1. Réflexion : Le football, la religion du XXIe siècle ? :

La Coupe du monde 2010 de football bat actuellement son plein en Afrique du Sud.

C'est ce qui a incité le magazine LE PÉLERIN à faire une réflexion sur le rôle du football : Le football, la religion du XXIe siècle ?

Nous avons lu ceci, sous l'intitulé Le foot, une transcendance éphémère ? :

"... Philippe Villemus, professeur d’économie à Montpellier, membre de l’équipe d’organisation de la Coupe du monde en France en 1998 et auteur de Le dieu football ,y voit la survivance de rituels anciens, liés aux origines de ce sport. « Les jeux de pelote puis de balle au pied ont d’abord participé de cultes païens, notamment celui du soleil dans les civilisations mayas, chinoises ou européennes. Avec le temps, le foot a perdu ce caractère mystique. Mais, le match conserve un officiant (l’arbitre), une enceinte qui isole public et joueurs du reste du monde (le stade) et de la musique qui relie les hommes (les chants). Même devenu profane, il gardé du sacré ! »

N’est-ce pas aller un peu vite en besogne que de confondre rituel et religion ? « Les émotions que le foot suscite ne sont pas spirituelles, mais émotionnelles, précise Paul Dietschy, auteur d’une Histoire du football. Si fortes soient-elles, elles ne sont qu’éphémères. » « Le foot ne possède pas plus de transcendance que de théologie. Au fond, ce spectacle n’explique en rien d’où nous venons et où nous allons, insiste Christian Bromberger. Il consacre seulement les valeurs qui façonnent nos sociétés : le mérite individuel, avec des joueurs partis de rien qui deviennent tout, la solidarité inhérente aux sports collectifs, les appartenances régionales ou nationales. ..."

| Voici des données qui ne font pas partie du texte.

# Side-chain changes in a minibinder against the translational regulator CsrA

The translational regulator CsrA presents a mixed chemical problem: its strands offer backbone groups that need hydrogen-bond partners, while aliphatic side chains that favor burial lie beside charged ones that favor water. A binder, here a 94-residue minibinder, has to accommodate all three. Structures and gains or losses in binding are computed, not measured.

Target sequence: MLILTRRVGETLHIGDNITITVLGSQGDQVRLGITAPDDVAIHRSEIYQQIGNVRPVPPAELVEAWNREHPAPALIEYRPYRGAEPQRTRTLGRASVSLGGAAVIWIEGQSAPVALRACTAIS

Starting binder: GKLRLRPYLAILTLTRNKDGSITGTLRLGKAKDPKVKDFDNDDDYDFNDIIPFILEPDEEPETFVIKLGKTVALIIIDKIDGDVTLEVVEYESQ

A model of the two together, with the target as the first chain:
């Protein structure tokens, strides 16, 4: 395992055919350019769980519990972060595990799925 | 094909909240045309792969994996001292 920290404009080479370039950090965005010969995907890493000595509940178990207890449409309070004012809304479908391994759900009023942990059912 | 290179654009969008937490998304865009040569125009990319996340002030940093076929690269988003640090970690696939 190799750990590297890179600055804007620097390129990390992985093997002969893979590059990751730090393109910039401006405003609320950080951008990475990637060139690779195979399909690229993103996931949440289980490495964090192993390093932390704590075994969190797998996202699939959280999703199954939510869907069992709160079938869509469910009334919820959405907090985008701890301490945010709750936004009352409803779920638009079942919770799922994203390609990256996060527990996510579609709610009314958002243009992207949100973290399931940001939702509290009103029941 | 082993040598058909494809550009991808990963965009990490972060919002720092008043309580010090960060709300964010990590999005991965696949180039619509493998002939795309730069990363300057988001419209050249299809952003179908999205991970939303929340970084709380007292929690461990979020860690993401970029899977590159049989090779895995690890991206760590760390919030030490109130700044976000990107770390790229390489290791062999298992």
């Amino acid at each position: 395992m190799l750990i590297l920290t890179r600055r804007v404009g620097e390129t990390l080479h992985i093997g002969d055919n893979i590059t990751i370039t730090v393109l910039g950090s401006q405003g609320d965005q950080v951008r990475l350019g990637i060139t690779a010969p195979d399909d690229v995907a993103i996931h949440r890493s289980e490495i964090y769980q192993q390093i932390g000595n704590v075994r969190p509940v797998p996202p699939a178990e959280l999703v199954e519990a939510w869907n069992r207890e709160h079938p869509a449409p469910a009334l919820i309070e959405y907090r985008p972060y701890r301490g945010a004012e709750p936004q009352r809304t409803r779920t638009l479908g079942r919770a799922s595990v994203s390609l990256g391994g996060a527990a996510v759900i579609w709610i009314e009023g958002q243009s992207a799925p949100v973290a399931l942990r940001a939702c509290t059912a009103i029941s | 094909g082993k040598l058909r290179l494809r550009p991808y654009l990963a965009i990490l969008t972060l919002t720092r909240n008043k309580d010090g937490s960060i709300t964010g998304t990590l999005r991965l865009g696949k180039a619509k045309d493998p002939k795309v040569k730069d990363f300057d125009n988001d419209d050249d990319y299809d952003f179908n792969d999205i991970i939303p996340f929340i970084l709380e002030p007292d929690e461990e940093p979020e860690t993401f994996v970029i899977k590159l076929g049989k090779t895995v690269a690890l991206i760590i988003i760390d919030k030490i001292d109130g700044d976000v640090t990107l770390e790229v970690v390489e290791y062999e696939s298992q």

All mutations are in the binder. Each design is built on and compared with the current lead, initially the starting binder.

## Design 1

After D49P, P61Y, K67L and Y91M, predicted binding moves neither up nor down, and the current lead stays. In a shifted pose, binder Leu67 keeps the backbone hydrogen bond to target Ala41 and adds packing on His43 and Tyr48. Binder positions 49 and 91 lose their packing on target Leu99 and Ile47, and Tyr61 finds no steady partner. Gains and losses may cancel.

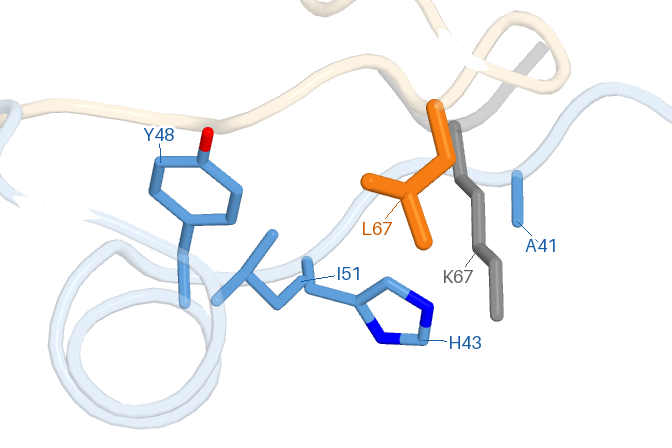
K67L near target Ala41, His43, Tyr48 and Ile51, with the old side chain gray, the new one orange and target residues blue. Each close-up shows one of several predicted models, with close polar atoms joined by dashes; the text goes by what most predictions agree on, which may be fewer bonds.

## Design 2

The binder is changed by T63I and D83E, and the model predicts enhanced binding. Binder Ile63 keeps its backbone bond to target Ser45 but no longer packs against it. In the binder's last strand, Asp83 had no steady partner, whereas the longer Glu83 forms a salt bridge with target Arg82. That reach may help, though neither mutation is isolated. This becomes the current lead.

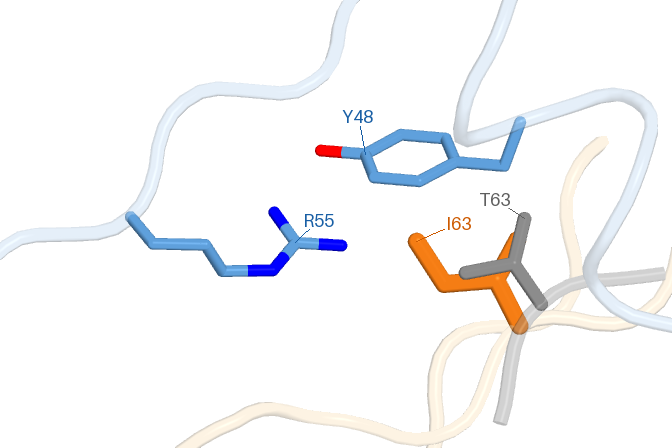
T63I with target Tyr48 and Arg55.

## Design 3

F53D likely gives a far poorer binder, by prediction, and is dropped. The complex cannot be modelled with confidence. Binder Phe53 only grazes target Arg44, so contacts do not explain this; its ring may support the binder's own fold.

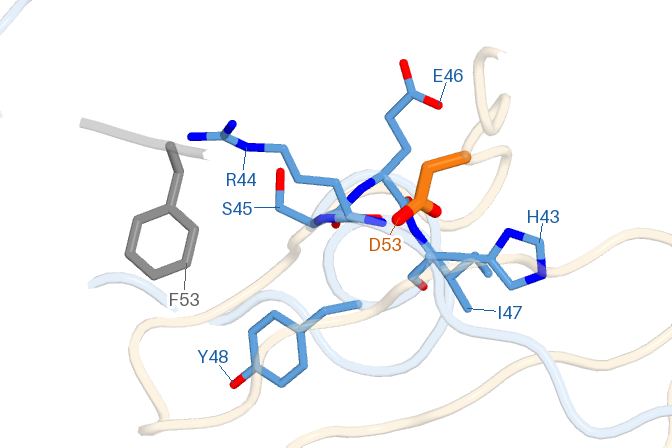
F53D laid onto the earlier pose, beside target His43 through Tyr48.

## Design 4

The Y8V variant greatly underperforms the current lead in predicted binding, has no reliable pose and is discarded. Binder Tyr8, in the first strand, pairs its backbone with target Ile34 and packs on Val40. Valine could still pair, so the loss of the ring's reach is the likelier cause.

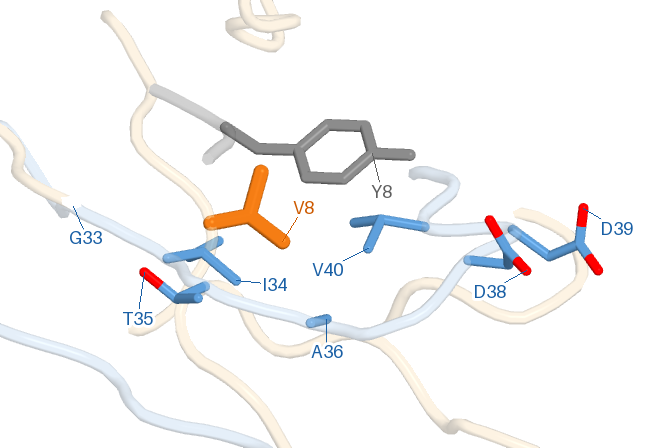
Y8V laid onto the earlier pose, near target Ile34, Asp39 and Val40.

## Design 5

Nous avons interrogé nos banques de textes sur l'attitude d'auteurs classiques concernant les jeux et nous avons trouvé plusieurs extraits qui peuvent alimenter et/ou prolonger la réflexion du magazine Le PÉLERIN :

  • Le jeu est un délassement :

    ARISTOTE, La Politique, VIII, p. 1337b :

    § 4. Εἰ δ´ ἄμφω μὲν δεῖ, μᾶλλον δὲ αἱρετὸν τὸ σχολάζειν τῆς ἀσχολίας καὶ τέλος, ζητητέον ὅ τι δεῖ ποιοῦντας σχολάζειν. Οὐ γὰρ δὴ παίζοντας· τέλος γὰρ ἀναγκαῖον εἶναι τοῦ βίου τὴν παιδιὰν ἡμῖν. Εἰ δὲ τοῦτο ἀδύνατον, καὶ μᾶλλον ἐν ταῖς ἀσχολίαις χρηστέον ταῖς παιδιαῖς (ὁ γὰρ πονῶν δεῖται τῆς ἀναπαύσεως, ἡ δὲ παιδιὰ χάριν ἀναπαύσεώς ἐστιν· τὸ δ´ ἀσχολεῖν συμβαίνει μετὰ πόνου καὶ συντονίας), διὰ τοῦτο δεῖ παιδιὰς εἰσάγεσθαι καιροφυλακοῦντας τὴν χρῆσιν, ὡς προσάγοντας φαρμακείας χάριν. Ἄνεσις γὰρ ἡ τοιαύτη κίνησις τῆς ψυχῆς, καὶ διὰ τὴν ἡδονὴν ἀνάπαυσις.

    § 4. Si le travail et le repos sont tous deux nécessaires, le dernier est sans contredit préférable; mais il faut chercher avec grand soin à le remplir comme il convient. Ce ne sera certainement pas par des jeux; car ce serait faire du jeu, chose impossible, le but même de la vie. Le jeu est surtout utile au milieu des travaux. L'homme qui travaille a besoin de délassement, et le jeu n'a pas d'autre objet que de délasser. Le travail amène toujours la fatigue et la contention de nos facultés. Il faut donc savoir appeler à propos l'emploi des jeux comme un remède salutaire. Le mouvement que le jeu procure détend l'esprit, et le repose par le plaisir qu'il donne.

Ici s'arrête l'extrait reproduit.